Listed records Block Start

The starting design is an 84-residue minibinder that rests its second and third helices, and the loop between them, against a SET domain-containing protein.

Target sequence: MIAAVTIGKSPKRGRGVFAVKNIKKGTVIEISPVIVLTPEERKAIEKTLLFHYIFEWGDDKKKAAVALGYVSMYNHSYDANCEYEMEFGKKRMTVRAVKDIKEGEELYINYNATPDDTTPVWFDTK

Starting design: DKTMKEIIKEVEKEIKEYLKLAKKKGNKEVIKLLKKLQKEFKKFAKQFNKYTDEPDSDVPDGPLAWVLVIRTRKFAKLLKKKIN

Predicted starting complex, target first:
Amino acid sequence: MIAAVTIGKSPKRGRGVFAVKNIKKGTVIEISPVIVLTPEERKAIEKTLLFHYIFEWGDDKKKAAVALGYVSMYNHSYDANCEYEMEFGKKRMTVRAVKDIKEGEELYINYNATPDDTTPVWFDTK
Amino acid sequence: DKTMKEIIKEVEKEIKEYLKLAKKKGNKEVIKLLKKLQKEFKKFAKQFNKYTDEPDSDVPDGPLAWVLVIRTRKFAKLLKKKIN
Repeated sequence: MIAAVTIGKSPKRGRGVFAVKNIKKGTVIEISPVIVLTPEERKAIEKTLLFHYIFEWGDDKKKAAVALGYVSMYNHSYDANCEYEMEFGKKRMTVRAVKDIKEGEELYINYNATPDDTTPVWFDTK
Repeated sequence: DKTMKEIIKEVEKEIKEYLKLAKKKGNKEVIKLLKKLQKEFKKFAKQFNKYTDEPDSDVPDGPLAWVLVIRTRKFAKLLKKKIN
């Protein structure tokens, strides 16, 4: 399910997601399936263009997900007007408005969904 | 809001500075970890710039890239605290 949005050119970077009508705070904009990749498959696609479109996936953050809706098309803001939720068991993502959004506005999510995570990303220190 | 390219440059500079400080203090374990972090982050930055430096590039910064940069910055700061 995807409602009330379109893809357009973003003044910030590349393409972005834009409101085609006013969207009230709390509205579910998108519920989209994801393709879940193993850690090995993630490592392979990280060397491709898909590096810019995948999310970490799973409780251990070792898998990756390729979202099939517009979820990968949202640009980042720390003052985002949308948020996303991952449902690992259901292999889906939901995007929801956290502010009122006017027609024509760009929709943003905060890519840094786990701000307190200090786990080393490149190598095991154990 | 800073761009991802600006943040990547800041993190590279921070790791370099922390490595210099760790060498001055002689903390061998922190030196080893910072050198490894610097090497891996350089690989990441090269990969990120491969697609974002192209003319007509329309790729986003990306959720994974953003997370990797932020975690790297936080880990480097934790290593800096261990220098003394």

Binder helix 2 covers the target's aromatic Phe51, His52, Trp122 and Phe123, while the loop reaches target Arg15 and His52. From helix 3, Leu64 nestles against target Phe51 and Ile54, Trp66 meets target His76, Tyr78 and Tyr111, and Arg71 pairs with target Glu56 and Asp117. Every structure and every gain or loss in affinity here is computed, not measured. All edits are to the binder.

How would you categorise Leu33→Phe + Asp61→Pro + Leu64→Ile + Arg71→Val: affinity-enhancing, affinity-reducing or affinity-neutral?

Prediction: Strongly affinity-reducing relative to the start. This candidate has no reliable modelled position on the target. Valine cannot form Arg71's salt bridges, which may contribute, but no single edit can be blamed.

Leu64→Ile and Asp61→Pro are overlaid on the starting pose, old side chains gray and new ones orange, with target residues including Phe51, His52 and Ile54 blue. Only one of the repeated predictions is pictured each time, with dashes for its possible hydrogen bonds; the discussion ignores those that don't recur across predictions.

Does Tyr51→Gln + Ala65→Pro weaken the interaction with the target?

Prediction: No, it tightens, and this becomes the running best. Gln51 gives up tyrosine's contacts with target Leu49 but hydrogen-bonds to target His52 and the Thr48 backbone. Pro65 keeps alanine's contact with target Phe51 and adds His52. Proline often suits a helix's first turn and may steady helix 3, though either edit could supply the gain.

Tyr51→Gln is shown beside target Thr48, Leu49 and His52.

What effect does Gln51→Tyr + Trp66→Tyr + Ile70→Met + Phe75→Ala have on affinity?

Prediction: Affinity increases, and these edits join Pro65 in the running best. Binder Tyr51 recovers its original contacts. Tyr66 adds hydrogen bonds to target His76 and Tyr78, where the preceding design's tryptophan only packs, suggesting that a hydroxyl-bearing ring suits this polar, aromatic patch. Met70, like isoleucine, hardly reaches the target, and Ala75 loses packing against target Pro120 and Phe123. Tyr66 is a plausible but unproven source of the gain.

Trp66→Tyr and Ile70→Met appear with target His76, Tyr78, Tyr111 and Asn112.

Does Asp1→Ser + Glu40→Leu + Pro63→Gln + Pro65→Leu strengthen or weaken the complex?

Listed records Block End

How to complete this task: When you reach the line containing "Does Tyr51→Gln +" in the data above, start copying exactly, and stop after the line containing "Tyr51→Gln is shown".

Task response:
Does Tyr51→Gln + Ala65→Pro weaken the interaction with the target?

Prediction: No, it tightens, and this becomes the running best. Gln51 gives up tyrosine's contacts with target Leu49 but hydrogen-bonds to target His52 and the Thr48 backbone. Pro65 keeps alanine's contact with target Phe51 and adds His52. Proline often suits a helix's first turn and may steady helix 3, though either edit could supply the gain.

Tyr51→Gln is shown beside target Thr48, Leu49 and His52.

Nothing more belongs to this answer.